The polyol and the isocyanate component were mixed in the above ratio, and the resulting mixture was introduced into a mold coated with a release agent. The mold was designed to be closed by a cover. After 30 minutes, a foam having a dense skin layer firmly bonded to the cellular foam,
Removed from the mold.

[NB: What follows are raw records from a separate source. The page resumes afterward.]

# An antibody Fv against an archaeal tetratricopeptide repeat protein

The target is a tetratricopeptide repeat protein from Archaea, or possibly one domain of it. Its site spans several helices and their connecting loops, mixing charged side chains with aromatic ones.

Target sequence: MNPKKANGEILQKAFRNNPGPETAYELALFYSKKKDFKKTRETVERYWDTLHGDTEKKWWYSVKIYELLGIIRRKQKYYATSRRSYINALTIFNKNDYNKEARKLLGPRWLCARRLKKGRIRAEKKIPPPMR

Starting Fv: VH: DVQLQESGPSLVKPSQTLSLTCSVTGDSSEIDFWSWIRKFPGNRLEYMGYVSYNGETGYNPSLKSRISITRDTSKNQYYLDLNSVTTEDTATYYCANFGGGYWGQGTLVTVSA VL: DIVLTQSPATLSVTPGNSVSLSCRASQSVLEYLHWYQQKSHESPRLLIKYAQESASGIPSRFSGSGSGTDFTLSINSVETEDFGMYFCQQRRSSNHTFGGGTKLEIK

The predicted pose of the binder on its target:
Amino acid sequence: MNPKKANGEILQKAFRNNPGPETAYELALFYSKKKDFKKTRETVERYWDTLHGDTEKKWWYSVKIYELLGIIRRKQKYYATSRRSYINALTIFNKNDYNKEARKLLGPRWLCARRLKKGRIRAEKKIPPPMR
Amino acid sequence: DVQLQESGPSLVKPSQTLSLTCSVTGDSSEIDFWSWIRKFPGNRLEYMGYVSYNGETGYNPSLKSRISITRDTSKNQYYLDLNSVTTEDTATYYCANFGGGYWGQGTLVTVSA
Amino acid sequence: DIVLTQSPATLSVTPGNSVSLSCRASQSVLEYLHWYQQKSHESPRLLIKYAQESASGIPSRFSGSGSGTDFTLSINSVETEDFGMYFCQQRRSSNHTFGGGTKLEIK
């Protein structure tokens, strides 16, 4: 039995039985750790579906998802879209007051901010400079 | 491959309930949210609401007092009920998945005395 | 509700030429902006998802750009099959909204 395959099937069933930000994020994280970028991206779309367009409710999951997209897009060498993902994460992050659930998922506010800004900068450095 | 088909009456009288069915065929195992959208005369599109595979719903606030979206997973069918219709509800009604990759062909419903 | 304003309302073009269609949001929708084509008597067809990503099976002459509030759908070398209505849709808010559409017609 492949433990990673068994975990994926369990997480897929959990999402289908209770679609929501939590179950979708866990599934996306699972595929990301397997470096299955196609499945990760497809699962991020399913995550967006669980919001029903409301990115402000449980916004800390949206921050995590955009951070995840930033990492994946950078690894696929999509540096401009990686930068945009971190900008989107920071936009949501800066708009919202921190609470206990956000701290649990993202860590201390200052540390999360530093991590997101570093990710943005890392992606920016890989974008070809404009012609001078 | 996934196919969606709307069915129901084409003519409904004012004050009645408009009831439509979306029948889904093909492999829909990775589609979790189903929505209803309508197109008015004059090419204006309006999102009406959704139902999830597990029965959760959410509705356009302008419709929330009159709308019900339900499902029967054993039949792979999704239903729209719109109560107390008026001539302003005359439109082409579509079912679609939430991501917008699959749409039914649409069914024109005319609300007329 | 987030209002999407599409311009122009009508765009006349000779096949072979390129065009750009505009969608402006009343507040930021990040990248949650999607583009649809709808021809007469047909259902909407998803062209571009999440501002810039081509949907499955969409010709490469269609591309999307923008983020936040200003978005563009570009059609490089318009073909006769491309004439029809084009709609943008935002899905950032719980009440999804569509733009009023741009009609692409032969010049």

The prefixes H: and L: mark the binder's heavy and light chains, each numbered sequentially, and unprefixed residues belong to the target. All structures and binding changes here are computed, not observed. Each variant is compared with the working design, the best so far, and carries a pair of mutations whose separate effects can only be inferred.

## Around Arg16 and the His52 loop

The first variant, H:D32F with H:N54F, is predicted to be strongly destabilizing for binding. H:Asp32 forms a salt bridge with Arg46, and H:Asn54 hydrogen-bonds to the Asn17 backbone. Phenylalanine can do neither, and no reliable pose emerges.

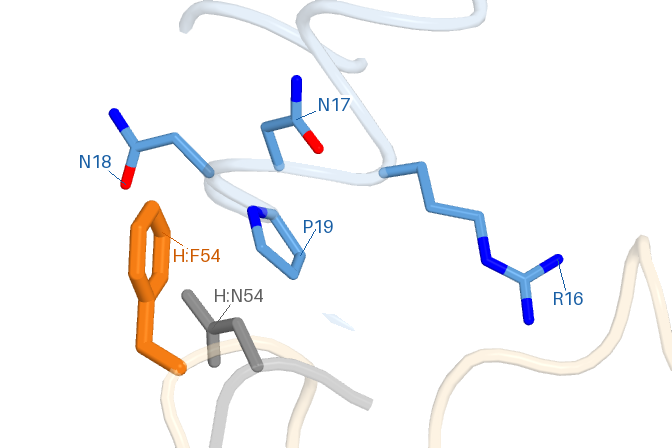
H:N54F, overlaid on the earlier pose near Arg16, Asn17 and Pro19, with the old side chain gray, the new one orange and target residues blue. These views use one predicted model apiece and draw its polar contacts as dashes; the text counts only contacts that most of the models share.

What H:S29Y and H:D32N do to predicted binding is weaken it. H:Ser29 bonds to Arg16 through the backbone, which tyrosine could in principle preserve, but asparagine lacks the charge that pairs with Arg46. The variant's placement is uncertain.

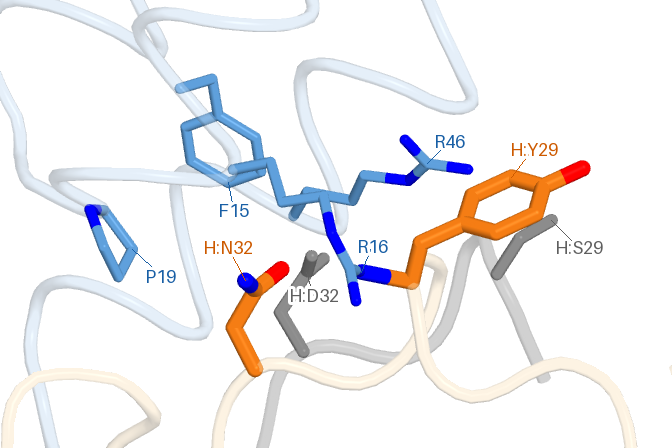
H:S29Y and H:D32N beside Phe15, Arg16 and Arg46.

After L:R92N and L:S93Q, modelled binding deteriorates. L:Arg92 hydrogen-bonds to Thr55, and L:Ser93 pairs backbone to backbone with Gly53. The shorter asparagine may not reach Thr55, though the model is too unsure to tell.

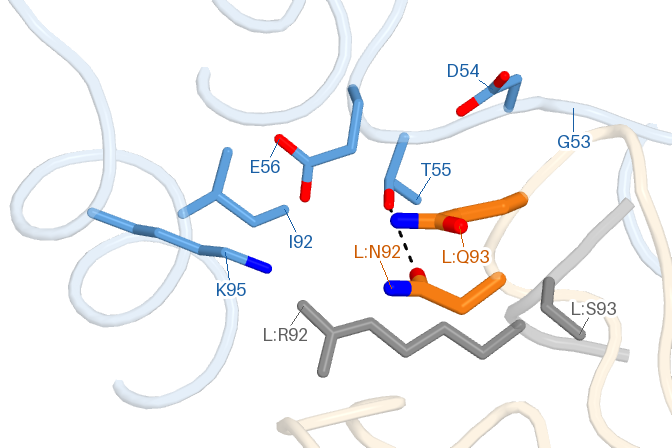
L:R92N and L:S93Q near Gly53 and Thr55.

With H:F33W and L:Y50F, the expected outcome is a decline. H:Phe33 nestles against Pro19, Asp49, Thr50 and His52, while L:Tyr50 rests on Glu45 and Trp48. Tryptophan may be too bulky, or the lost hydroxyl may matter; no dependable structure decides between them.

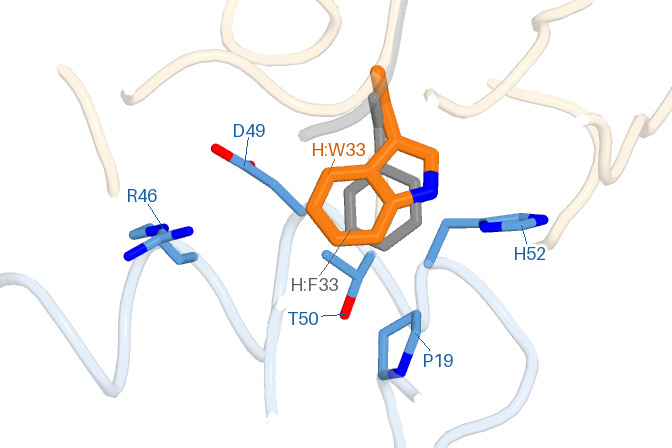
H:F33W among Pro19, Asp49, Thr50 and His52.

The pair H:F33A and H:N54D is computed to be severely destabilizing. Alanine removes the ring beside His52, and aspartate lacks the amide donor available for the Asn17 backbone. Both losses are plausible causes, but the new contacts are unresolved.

The outer skin layer has a thickness of up to about 1 mm and the molded body has a total weight of 140 kg /
It had a density of m ³ .

────────────────────────────────────────────────── ─── Continuing on the front page (72) Inventor Gilvia Sauf, Germany-Day 40472 Düsseldorf, Recklinghauser Straße 5 (72) Inventor Andreas Heidbleder Germany-Day 40593 Düsseldorf, Urdenbacher Dorfstr. 9 (72) Inventor Hans-Peter Kohlstadt Federal Republic of Germany Day 42549 Felbert, Wilchovstrasse 16a F-term (reference) 4J034 BA05 BA08 CA01 CA03 CA04 CA05 CA21 DB03 DB04 DB05 DC00 DF01 DF11 DF12 DF16 DF17 DG03 DG04 DG05 DG06 HA01 HA02 HA07 HA11 HC03 HC12 HC13 HC16 HC22 KA01 KD11 MA01 NA09 QB16 QC02 QD03 RA10 RA12

Claims (13)

[Claims] 1. reacting a) a polyisocyanate with b) a polyol, c) a carboxylic acid, d) a tertiary amine as a catalyst, and optionally another catalyst, e) optionally a pigment and a filler, A method for producing a rigid foamed plastic molded article having a dense skin layer, wherein the water content of b) to e) is less than 0.2% by weight. 2. The polyisocyanates used are difunctional, trifunctional or higher polyfunctional aliphatic, cycloaliphatic or aromatic isocyanates and / or oligomers containing free isocyanate groups prepared therefrom. The production method according to claim 1, which is a chemical product. 3. The polyisocyanate is a mixture of homologs, isomers and / or oligomers of diphenylmethane diisocyanate (MDI, as crude product)
The method according to claim 2, wherein 4. The method according to claim 1, wherein the polyol is selected from the group consisting of polyether diols, polyether triols, polyester diols, branched polyester polyols, natural triglycerides, and mixtures thereof. 5. The method according to claim 1, wherein the carboxylic acid is selected from the group consisting of natural fatty acids or derivatives thereof. 6. The method according to claim 1, wherein an amino-substituted pyridine and / or N-substituted imidazole is used as a catalyst together with an organometallic catalyst, if desired. 7. Airtightness wherein a) a polyol component, a carboxylic acid component, a catalyst and optionally a pigment and a filler are uniformly mixed, b) a polyisocyanate component is then added, and c) a mold release agent is applied as required. Introducing the resulting mixture into a mold, d) closing the mold and then reacting the polyisocyanate with a polyol and a carboxylic acid to form a foam; e) removing or demolding the molding from the mold The method according to claim 1. 8. Steps a) to d) are carried out at a temperature of 10 to 35 ° C., preferably at room temperature (
The method according to claim 7, which is performed at about 18 to 25 ° C). 9. The method according to claim 7, wherein the mold is cooled in step d). 10. A foamed polyurethane molded article having a dense skin layer produced by the production method according to claim 1. 11. The molded article according to claim 10, wherein the density of the cell core is 50 to 400 kg / m ³ . 12. The shaped body according to claim 10, wherein the density of the outer region is substantially the same as the density of the base polymer. 13. Use of a shaped body according to any of claims 10 to 12 for the interior of vehicles, especially cars, trucks, campers or trailer houses, rail vehicles, ships and aircraft, and buildings.